L’accord de 2,2 milliards d’euros conclu entre le FMI et le gouvernement du Sénégal fait vivement réagir le monde économique. Ancien ministre de l’Économie, du Plan et de la Coopération, Abdourahman Sarr s’est prononcé sur les conditions entourant la question de la dette.
« Au-delà des responsabilités concernant la dette cachée qu’il faudra élucider et qui sera une exigence du FMI pour la dérogation au misreporting, nous disons encore une fois que rien de durable ne peut se construire sur le mensonge et la dissimulation », a-t-il écrit sur sa page Facebook.
Selon l’économiste, l’État du Sénégal a montré ses limites face aux priorités de développement : « Le changement se fait avec du neuf et l’État sénégalais, dans son organisation actuelle, a montré ses limites. Rétablir les équilibres, économiser des charges d’intérêts et faire de la redistribution de ressources publiques ne changeront pas la réalité du pays. »
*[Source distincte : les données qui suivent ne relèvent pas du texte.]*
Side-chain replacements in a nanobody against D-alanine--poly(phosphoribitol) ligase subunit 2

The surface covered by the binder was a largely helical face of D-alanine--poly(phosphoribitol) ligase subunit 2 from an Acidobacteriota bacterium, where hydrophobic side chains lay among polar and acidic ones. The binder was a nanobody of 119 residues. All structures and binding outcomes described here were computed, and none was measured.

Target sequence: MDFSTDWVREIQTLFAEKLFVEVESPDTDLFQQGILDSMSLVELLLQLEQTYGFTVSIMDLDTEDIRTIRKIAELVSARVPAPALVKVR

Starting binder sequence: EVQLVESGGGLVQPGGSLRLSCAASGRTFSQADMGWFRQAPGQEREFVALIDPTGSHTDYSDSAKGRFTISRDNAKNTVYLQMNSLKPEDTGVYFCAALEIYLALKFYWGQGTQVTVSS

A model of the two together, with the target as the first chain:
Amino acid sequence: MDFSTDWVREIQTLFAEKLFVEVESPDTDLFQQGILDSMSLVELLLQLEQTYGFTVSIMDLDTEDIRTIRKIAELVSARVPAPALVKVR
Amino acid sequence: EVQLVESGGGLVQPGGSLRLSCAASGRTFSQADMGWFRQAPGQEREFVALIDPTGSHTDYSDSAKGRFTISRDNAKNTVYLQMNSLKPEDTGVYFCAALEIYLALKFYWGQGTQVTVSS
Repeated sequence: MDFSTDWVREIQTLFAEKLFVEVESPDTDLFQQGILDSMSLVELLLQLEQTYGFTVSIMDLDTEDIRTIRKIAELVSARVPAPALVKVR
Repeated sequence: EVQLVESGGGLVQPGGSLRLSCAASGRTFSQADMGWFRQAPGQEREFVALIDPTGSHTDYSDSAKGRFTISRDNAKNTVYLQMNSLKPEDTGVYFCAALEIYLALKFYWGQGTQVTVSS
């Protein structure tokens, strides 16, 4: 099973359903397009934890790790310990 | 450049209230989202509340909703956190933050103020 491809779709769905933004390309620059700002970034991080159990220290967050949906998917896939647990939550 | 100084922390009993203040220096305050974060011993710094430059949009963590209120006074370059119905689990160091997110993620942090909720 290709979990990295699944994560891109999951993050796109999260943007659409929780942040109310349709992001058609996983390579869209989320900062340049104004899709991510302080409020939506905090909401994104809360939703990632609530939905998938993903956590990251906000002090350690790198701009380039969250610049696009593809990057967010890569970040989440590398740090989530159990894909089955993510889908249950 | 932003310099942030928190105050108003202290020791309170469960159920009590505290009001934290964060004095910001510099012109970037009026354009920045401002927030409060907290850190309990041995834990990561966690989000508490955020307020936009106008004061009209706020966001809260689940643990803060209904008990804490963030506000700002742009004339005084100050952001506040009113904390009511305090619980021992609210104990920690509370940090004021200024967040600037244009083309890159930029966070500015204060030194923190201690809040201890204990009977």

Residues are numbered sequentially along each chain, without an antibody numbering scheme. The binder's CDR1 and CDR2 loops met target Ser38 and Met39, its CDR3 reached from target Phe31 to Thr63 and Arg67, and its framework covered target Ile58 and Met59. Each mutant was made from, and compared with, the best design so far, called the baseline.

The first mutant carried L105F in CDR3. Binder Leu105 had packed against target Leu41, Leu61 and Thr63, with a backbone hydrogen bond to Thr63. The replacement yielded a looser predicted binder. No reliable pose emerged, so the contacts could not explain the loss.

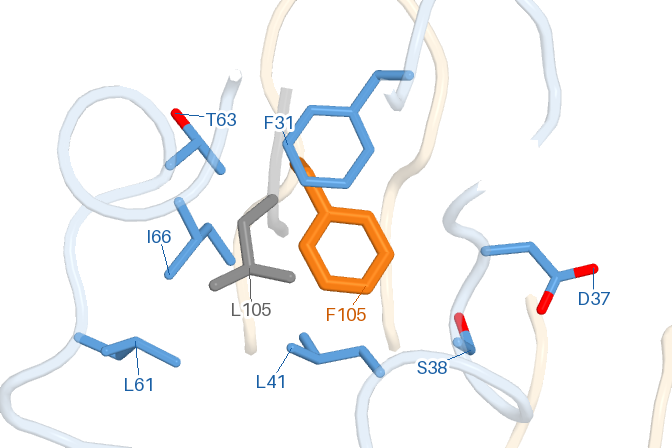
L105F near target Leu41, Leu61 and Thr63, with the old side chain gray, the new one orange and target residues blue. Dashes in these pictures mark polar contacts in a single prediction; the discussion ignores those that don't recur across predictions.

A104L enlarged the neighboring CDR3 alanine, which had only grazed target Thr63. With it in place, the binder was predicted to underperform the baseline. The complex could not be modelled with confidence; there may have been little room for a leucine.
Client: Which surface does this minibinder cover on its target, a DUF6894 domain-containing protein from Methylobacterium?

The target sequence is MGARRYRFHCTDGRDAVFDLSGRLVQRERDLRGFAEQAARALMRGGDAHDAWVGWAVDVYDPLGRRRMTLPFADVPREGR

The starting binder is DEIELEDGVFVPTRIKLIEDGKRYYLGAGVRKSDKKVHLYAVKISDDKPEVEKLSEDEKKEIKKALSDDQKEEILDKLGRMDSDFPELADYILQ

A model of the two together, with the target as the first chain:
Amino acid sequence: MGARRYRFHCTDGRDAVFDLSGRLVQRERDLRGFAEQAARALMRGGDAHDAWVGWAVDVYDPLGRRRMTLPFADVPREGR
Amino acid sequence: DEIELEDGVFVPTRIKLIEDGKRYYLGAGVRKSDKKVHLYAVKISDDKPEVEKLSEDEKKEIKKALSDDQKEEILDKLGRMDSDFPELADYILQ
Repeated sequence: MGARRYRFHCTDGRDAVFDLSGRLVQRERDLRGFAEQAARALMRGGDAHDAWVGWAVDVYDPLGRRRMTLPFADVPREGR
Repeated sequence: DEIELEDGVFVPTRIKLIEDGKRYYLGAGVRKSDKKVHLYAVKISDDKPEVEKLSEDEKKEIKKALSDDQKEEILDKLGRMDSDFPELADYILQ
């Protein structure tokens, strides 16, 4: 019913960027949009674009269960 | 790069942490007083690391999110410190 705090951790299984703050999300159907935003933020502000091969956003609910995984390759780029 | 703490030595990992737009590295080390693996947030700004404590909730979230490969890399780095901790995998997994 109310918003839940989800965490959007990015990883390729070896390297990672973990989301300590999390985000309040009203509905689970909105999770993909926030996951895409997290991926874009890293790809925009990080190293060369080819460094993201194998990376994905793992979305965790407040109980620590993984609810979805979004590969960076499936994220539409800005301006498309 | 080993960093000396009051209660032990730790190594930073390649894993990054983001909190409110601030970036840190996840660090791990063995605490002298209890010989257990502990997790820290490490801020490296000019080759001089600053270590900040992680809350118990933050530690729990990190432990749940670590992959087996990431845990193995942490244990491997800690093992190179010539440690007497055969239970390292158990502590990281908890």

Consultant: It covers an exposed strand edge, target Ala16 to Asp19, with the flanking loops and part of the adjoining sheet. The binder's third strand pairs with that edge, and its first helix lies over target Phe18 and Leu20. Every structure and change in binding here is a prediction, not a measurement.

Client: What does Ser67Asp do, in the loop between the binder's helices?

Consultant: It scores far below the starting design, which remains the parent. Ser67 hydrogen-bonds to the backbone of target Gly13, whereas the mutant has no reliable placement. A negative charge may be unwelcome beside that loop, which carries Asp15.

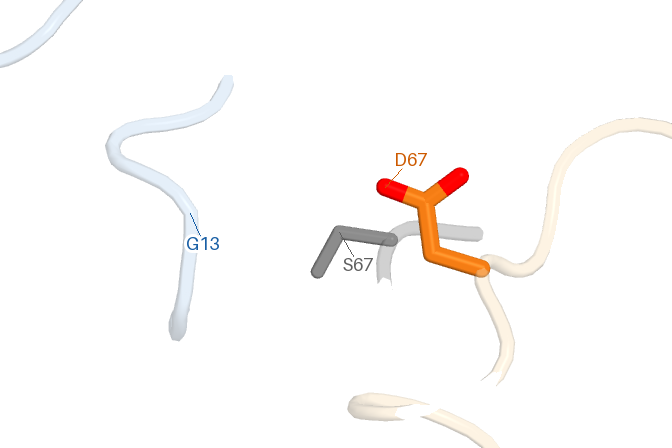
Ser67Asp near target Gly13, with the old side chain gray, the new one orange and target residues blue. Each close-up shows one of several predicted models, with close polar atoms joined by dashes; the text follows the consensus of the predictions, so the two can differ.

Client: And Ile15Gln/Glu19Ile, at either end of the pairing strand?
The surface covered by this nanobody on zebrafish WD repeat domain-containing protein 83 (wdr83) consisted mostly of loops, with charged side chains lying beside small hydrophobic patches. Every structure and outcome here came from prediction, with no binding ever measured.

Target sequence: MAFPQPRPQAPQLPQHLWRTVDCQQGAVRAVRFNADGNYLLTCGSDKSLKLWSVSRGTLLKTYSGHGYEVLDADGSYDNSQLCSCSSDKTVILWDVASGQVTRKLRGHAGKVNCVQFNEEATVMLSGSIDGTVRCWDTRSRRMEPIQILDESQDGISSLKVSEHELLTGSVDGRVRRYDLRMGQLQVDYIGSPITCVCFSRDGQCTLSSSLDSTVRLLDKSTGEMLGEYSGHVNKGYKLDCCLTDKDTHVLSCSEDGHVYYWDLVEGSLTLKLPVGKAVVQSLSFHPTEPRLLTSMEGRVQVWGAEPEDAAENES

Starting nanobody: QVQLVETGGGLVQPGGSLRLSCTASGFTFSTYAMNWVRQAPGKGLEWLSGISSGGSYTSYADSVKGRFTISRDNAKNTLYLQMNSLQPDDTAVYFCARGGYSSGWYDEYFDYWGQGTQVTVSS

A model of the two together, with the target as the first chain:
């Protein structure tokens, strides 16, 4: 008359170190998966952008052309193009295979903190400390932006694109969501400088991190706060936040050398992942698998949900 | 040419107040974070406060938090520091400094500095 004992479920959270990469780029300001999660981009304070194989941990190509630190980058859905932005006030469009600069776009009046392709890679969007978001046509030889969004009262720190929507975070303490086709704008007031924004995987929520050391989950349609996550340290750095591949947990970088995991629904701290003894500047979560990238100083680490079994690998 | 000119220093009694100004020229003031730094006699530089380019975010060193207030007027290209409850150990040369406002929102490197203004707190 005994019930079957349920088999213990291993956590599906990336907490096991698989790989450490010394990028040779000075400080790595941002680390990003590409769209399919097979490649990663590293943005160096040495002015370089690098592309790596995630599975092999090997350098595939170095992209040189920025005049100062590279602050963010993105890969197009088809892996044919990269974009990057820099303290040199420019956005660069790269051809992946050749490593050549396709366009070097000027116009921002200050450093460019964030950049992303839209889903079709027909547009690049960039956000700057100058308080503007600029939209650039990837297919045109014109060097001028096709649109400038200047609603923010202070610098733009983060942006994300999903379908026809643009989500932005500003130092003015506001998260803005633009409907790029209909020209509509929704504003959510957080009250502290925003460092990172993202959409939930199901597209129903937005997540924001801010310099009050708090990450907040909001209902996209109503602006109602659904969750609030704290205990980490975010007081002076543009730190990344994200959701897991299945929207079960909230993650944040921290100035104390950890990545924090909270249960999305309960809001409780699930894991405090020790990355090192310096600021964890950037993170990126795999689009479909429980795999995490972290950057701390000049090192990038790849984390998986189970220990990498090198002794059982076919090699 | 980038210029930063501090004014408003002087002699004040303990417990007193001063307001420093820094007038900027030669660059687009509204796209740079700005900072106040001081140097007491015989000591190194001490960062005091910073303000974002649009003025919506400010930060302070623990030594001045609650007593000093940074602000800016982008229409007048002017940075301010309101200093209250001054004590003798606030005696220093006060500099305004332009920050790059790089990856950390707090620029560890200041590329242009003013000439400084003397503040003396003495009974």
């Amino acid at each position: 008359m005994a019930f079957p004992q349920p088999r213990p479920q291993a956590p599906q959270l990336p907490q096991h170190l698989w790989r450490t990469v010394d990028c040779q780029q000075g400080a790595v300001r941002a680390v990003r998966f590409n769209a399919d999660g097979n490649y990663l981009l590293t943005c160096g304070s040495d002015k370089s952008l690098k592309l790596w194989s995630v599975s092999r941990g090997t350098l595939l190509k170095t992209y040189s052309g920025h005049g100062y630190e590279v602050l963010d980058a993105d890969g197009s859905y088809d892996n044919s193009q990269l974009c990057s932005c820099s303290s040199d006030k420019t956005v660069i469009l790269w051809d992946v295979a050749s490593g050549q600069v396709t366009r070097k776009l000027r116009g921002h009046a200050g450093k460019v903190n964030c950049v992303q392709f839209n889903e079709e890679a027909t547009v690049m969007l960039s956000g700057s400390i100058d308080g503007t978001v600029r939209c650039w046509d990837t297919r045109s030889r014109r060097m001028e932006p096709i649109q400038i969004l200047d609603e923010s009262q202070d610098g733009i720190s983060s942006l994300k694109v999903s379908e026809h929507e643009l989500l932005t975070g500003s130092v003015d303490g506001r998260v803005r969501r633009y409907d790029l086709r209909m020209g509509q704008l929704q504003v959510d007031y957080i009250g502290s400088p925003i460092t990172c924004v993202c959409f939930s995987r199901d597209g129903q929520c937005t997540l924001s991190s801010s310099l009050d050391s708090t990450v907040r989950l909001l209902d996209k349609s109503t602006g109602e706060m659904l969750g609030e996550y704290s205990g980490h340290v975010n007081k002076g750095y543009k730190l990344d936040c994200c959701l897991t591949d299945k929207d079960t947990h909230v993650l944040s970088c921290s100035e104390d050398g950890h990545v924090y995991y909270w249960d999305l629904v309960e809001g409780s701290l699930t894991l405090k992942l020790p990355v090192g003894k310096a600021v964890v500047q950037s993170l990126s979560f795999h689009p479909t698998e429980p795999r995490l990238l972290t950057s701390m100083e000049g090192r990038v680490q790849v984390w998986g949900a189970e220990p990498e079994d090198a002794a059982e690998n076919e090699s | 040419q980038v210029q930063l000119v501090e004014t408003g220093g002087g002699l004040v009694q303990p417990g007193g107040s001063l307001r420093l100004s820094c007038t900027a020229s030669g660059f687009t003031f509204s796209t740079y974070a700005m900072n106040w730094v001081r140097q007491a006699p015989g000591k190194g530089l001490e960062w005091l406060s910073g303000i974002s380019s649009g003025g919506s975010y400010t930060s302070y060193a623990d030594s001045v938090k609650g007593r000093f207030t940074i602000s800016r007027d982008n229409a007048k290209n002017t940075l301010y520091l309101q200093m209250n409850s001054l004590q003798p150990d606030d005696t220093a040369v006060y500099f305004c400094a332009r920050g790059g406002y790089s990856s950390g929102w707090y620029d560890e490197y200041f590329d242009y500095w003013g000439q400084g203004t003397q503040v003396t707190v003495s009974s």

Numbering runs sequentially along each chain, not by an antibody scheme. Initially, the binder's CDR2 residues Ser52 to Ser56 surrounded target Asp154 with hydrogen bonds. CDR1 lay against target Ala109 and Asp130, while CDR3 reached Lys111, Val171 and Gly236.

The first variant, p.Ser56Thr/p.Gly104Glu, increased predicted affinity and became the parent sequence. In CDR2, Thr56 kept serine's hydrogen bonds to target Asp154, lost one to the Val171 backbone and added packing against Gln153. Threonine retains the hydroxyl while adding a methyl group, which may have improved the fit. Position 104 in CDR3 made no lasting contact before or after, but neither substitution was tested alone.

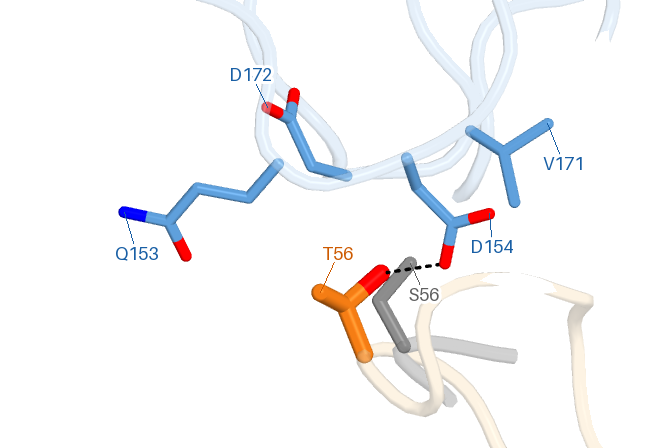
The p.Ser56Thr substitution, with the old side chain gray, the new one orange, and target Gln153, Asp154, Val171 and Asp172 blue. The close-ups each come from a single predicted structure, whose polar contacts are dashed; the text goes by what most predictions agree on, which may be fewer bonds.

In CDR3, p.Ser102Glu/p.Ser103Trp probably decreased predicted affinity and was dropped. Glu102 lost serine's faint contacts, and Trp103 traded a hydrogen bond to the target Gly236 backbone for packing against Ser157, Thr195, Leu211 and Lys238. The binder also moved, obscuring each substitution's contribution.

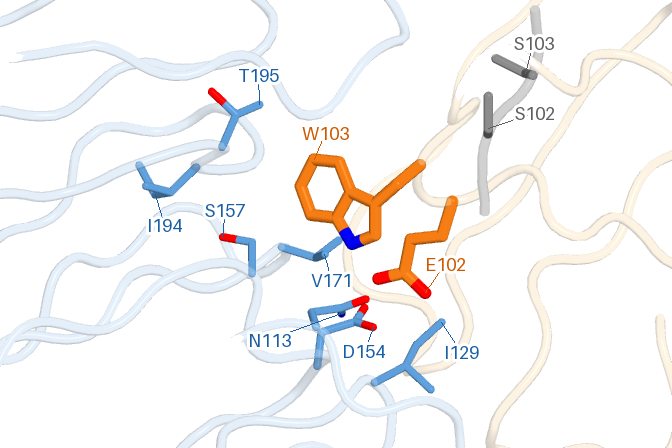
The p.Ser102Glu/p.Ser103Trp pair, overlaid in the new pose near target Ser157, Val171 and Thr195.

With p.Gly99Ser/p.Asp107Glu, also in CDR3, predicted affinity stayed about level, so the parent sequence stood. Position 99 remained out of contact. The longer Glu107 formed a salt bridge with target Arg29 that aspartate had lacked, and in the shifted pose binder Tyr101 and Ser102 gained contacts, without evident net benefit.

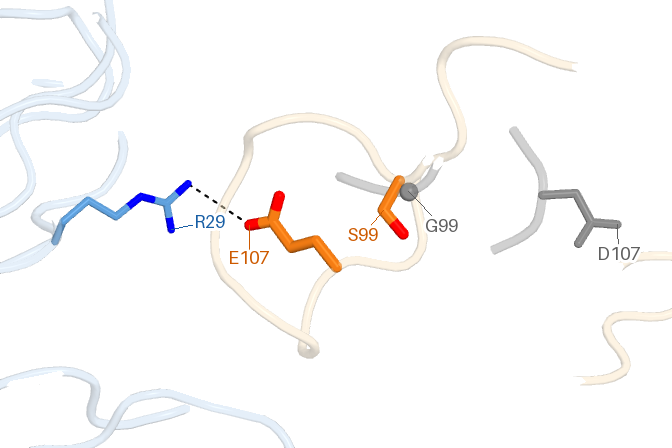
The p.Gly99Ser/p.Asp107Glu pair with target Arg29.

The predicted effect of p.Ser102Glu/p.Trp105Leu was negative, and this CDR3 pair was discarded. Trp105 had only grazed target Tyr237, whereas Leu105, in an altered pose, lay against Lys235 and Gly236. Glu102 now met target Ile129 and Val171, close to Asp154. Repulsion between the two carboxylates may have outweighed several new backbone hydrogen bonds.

Il qualifie par ailleurs la situation actuelle de « non viable », soulignant que les autorités sénégalaises ont annoncé « leur intention de solliciter un traitement de la dette afin de rétablir sa viabilité ».
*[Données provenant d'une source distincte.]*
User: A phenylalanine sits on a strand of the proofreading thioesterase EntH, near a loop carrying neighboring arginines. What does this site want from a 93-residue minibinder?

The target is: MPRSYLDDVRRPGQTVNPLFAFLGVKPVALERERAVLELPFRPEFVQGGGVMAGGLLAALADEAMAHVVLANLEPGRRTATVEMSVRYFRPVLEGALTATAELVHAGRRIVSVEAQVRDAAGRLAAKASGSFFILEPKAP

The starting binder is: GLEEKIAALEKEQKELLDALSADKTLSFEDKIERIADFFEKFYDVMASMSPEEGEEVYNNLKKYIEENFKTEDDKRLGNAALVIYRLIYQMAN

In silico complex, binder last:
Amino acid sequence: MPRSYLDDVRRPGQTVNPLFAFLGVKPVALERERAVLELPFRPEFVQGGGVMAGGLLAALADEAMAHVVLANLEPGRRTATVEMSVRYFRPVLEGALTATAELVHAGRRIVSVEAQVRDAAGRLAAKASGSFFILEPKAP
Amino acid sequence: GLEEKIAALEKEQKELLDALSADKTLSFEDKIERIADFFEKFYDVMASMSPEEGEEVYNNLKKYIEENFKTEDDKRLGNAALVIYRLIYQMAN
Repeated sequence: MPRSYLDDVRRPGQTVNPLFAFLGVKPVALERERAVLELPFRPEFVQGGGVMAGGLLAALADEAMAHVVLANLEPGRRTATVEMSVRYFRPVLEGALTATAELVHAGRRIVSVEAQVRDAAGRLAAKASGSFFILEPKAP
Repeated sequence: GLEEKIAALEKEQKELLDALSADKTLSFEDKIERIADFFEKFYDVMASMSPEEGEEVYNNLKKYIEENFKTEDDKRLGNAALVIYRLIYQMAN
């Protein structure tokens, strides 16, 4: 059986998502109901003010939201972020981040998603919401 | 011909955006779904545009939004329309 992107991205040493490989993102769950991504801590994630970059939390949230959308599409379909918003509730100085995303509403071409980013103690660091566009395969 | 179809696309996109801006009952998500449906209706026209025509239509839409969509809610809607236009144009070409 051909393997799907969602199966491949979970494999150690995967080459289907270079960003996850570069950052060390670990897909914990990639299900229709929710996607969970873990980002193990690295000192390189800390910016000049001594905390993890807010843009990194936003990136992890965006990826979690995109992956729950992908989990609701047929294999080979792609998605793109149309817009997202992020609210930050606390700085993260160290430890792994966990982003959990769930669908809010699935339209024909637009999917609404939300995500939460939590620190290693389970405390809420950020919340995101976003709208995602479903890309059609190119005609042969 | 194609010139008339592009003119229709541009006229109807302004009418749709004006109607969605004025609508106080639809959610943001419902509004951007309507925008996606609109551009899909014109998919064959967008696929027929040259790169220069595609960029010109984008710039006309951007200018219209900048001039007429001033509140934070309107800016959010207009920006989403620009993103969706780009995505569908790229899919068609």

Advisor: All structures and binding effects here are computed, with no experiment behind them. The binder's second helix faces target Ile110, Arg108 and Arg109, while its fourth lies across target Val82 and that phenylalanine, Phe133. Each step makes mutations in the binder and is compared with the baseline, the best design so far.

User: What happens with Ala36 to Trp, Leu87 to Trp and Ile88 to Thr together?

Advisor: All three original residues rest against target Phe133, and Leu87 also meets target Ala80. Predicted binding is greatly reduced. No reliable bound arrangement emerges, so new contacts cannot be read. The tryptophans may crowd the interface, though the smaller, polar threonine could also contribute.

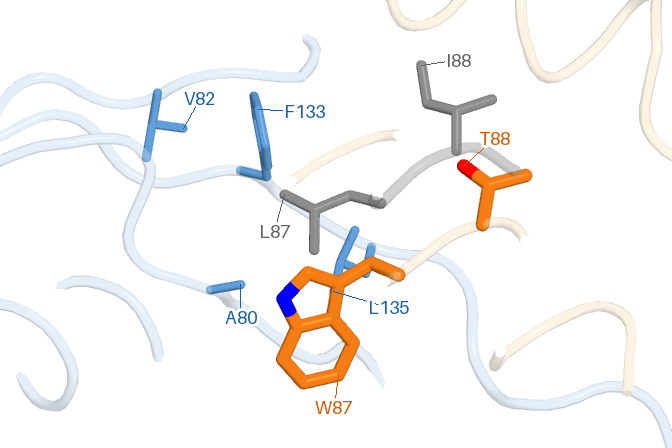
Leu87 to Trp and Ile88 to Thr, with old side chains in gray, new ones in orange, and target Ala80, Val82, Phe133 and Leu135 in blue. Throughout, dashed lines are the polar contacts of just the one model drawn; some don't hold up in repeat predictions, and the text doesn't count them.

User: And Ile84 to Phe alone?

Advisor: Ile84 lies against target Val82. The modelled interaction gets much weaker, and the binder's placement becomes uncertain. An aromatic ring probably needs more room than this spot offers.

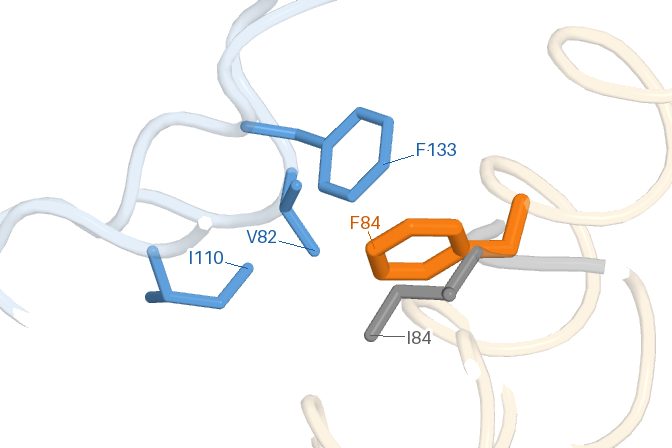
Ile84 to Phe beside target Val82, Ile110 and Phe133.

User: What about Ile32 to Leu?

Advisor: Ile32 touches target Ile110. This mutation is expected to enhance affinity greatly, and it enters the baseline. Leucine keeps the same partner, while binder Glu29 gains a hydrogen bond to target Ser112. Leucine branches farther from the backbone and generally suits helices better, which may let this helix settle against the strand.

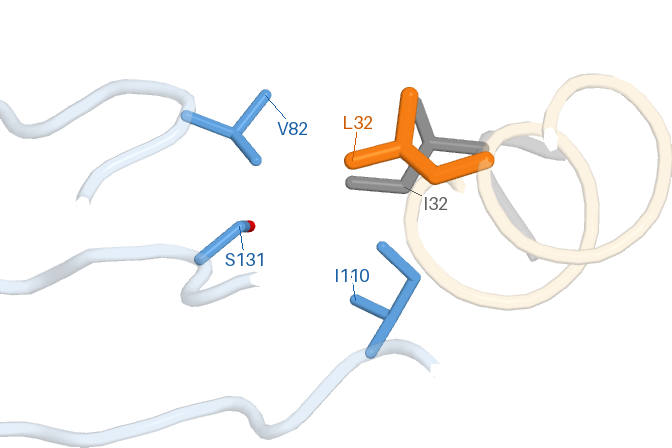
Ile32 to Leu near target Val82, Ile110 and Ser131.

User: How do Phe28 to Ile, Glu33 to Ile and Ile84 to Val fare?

Bien qu’il estime que le cadrage macroéconomique du Sénégal ne présentait pas de gap financier lors des deux dernières années, il nuance son propos en conclusion : un financement du FMI à des conditions favorables reste une bonne nouvelle, à condition qu’il ne détourne pas le pays de ses objectifs de transformation systémique portés par la Vision 2050 et le plan quinquennal.